Credit reporting agency Equifax cut 10% of its employees and contractors in the fourth quarter.
That amounts to 2,350 workers being let go, according to its fourth quarter earnings report published Thursday. Some of those employees were mortgage-related personnel, per a senior director impacted by reductions that took place.
Equifax’s revenue was $1.2 billion in the fourth quarter, down 4% due to a 41% decline in mortgage revenue.
And while the company’s overall business year-over-year grew by 4% to a whopping $5.1 billion, the company experienced a “significant 23% mortgage revenue decline” year to date.
“We delivered a strong 2022 with 17% non-mortgage growth in an unprecedented mortgage market decline,” said Mark Begor, CEO of Equifax during the company’s earnings call. “To respond to the declining mortgage market and uncertain economy, we are accelerating our data and technology cloud transformation cost savings and executing broader proactive cost actions to deliver $200 million of spending reduction in 2023, including $120 million in expense and $80 million in capital spending reductions.”

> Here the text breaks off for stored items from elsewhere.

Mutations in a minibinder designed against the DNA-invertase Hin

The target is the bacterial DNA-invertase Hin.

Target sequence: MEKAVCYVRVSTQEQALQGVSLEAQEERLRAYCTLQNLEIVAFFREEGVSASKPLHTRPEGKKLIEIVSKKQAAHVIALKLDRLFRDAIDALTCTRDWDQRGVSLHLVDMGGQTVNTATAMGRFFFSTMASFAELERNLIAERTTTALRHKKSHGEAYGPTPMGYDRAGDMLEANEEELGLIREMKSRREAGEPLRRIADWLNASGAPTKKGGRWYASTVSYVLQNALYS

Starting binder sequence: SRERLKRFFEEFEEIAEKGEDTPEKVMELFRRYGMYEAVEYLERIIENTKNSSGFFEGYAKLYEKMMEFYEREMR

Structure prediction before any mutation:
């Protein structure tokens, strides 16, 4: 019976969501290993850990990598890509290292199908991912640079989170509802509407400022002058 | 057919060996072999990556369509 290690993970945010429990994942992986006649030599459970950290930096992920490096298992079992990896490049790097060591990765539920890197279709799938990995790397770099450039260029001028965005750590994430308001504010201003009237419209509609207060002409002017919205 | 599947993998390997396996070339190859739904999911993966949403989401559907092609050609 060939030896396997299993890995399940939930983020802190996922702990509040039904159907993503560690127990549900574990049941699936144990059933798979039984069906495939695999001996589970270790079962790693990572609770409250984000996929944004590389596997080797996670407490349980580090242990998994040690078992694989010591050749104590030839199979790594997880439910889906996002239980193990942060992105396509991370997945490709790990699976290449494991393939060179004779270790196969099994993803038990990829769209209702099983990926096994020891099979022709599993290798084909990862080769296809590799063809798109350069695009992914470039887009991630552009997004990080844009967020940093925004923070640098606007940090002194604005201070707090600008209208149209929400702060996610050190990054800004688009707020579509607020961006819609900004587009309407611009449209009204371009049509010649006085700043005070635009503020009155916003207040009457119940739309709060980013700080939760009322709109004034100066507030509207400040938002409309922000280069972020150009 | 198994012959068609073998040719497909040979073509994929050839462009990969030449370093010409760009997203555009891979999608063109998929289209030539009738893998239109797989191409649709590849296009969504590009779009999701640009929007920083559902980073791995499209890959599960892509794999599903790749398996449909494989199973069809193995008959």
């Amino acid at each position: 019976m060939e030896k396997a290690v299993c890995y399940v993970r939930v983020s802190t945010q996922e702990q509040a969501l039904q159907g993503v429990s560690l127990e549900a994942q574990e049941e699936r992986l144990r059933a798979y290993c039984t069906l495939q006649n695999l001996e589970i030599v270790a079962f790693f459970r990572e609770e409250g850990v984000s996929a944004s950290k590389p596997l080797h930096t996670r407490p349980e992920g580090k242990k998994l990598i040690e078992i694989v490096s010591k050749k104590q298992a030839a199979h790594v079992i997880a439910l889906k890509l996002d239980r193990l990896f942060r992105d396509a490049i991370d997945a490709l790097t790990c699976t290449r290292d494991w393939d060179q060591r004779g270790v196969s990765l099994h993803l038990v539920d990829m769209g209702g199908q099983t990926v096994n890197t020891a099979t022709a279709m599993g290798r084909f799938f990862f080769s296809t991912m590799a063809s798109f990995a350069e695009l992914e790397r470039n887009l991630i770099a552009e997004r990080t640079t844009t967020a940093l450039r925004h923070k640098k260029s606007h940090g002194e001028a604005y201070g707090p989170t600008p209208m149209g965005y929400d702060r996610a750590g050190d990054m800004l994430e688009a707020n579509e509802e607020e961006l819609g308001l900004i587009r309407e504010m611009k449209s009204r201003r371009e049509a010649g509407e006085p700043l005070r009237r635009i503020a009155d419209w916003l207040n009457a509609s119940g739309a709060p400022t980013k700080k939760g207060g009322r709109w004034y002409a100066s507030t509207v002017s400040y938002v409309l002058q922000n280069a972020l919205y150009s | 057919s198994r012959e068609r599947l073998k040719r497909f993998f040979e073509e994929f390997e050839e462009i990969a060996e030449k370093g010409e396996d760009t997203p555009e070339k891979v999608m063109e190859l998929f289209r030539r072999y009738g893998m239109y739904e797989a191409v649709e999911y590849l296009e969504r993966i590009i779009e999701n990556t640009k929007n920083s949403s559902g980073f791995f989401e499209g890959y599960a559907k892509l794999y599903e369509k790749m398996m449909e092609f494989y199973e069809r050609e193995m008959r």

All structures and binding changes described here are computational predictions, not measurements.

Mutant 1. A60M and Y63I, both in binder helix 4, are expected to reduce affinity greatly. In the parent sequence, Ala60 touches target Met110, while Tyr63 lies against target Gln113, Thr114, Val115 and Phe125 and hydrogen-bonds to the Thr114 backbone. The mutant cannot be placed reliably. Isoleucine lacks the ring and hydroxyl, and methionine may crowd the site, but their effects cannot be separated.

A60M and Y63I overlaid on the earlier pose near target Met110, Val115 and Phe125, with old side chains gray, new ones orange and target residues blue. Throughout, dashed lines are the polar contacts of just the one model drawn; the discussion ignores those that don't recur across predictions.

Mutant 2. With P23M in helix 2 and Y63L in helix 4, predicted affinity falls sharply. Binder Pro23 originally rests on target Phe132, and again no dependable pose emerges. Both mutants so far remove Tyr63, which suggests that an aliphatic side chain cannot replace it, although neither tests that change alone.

The company’s CEO highlighted that Equifax will focus on its “non-mortgage” side of the business, which he projects to be strong throughout 2023.

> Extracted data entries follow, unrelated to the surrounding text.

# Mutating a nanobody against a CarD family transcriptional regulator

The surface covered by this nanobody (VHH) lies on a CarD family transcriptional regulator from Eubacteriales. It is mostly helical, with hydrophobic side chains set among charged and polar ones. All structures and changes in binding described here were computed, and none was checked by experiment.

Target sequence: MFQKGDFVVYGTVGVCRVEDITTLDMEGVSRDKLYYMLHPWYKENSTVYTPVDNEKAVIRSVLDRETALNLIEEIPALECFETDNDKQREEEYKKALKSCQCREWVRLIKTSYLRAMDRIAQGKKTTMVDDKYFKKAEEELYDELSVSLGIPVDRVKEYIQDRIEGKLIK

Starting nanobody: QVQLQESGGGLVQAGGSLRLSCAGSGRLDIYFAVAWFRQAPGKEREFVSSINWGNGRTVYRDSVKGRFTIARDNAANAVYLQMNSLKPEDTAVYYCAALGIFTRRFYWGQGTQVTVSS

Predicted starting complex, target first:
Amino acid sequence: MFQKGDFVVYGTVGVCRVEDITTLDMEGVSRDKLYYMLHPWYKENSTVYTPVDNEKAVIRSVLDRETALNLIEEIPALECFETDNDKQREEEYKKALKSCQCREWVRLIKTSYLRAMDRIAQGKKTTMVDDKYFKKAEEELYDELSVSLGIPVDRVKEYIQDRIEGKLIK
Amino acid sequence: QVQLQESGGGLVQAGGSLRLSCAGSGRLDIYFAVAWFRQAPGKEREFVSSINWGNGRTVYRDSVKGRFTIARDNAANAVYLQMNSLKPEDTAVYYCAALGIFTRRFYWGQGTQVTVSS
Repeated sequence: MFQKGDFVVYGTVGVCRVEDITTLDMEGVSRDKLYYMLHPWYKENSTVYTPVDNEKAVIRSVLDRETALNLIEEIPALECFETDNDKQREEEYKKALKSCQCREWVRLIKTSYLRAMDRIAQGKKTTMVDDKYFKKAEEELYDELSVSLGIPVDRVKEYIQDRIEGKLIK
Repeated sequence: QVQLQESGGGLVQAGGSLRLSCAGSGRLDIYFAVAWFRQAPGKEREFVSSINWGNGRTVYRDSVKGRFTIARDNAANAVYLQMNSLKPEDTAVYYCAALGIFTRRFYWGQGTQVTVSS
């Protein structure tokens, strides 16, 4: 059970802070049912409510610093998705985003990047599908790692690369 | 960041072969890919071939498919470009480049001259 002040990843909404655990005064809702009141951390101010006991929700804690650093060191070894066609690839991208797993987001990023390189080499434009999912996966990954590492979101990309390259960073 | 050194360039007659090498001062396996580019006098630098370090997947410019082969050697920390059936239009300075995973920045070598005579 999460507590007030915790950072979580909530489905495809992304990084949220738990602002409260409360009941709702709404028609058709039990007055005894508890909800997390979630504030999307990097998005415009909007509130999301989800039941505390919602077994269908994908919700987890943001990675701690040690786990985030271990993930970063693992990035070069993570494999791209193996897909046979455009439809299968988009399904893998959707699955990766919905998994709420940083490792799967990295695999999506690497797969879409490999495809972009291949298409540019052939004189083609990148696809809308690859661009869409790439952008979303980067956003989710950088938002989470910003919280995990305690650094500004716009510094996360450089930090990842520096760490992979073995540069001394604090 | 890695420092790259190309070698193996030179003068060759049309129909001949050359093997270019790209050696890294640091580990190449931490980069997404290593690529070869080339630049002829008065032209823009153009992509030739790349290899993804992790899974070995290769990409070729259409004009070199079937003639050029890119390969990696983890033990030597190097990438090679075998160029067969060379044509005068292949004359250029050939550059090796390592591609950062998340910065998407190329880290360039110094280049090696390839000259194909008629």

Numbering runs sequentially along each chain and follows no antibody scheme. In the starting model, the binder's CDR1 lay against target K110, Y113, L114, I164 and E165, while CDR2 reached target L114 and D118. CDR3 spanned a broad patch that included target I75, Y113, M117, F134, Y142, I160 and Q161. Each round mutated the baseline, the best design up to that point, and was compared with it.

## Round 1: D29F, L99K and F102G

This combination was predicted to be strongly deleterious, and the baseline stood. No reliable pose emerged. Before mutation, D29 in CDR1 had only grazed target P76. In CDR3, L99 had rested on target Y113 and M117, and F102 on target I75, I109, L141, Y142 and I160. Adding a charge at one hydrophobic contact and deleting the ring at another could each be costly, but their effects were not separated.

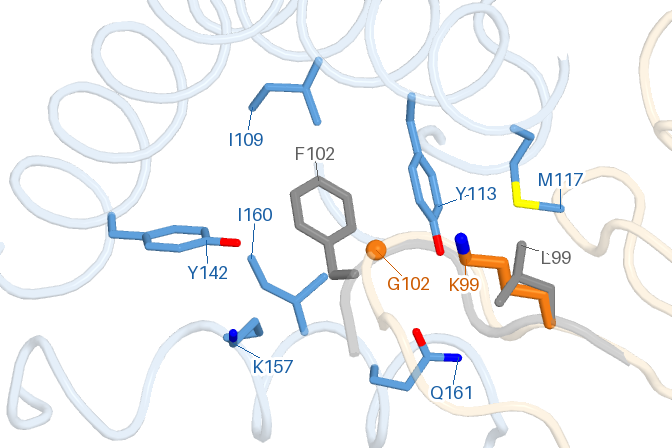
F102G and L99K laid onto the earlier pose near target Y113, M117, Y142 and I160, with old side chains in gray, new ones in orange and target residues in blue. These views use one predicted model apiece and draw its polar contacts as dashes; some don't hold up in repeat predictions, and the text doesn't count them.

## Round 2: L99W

“We are energized about the new Equifax and remain confident in our long-term 8-12% growth framework that will deliver higher margins and free cash flow,” he added.
Equifax and other credit-reporting bureaus have come into the spotlight in the past year, as the mortgage industry has moved towards accepting and slowly incorporating alternative data.

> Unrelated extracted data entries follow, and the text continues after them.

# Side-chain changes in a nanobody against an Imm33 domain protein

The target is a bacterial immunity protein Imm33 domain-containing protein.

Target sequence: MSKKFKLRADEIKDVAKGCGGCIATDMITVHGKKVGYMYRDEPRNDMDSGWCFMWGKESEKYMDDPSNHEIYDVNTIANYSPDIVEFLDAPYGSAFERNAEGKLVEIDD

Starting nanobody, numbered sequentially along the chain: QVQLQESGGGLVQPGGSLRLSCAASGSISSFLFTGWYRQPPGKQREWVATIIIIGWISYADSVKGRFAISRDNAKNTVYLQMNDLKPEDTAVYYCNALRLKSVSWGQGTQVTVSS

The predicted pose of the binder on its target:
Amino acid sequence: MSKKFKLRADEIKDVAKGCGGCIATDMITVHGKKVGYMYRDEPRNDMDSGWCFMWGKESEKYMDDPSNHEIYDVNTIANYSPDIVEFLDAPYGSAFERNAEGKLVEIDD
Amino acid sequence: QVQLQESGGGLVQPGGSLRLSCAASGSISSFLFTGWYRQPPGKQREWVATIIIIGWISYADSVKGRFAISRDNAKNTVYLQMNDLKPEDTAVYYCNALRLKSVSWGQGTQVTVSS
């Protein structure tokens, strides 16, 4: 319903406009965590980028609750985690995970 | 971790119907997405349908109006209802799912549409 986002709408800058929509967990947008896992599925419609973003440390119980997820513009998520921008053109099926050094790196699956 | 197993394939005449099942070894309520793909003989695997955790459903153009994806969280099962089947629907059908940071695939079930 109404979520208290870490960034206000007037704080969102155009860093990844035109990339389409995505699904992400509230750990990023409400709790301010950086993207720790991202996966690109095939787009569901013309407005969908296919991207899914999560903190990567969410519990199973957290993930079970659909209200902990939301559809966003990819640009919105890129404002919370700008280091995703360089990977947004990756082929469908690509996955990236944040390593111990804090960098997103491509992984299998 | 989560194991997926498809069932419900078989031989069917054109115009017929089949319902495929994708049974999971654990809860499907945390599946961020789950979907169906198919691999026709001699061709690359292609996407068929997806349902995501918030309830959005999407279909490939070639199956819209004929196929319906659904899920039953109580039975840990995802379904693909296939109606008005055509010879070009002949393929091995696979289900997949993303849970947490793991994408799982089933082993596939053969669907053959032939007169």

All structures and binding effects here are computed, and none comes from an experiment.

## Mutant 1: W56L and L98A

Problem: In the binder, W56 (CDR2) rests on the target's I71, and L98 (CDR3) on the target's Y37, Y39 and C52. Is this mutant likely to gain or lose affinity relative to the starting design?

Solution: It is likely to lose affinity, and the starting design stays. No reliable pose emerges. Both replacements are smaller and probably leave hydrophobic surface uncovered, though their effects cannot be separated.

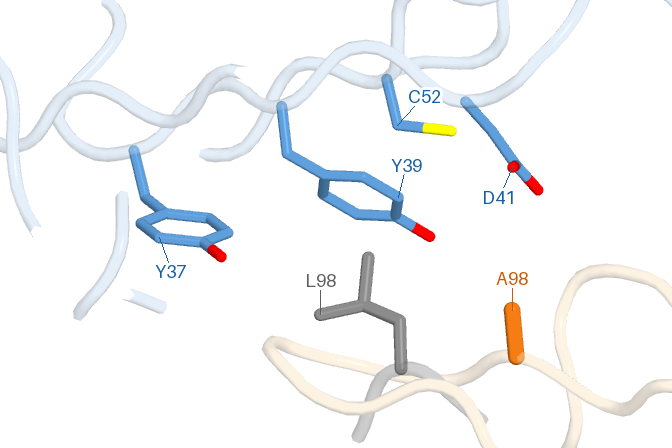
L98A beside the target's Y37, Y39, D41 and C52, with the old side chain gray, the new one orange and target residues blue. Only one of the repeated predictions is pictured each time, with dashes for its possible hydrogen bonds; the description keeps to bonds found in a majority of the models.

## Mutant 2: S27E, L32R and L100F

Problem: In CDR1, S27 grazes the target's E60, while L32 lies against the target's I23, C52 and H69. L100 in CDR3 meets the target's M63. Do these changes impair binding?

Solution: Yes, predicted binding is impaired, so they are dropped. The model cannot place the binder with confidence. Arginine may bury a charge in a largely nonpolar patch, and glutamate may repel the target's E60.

The credit-reporting agency announced last year that it would begin including utility, cable and telecommunications payment data in credit reports sent to mortgage companies. The addition of the new types of payment histories alongside data already available within credit reports is expected to expand opportunities for first-time buyers.
Equifax is not the only vendor impacted by the low origination environment. Other vendors that provide services to the mortgage industry have either cut personnel or have shuttered operations entirely.
In January, cloud-based banking platform provider nCino, which recently acquired SimpleNexus, slashed 7% of its workforce. Meanwhile, provider of mortgage fulfillment services, Promontory MortgagePath, closed its doors in November due to “unprecedented and rapid mortgage market deterioration.”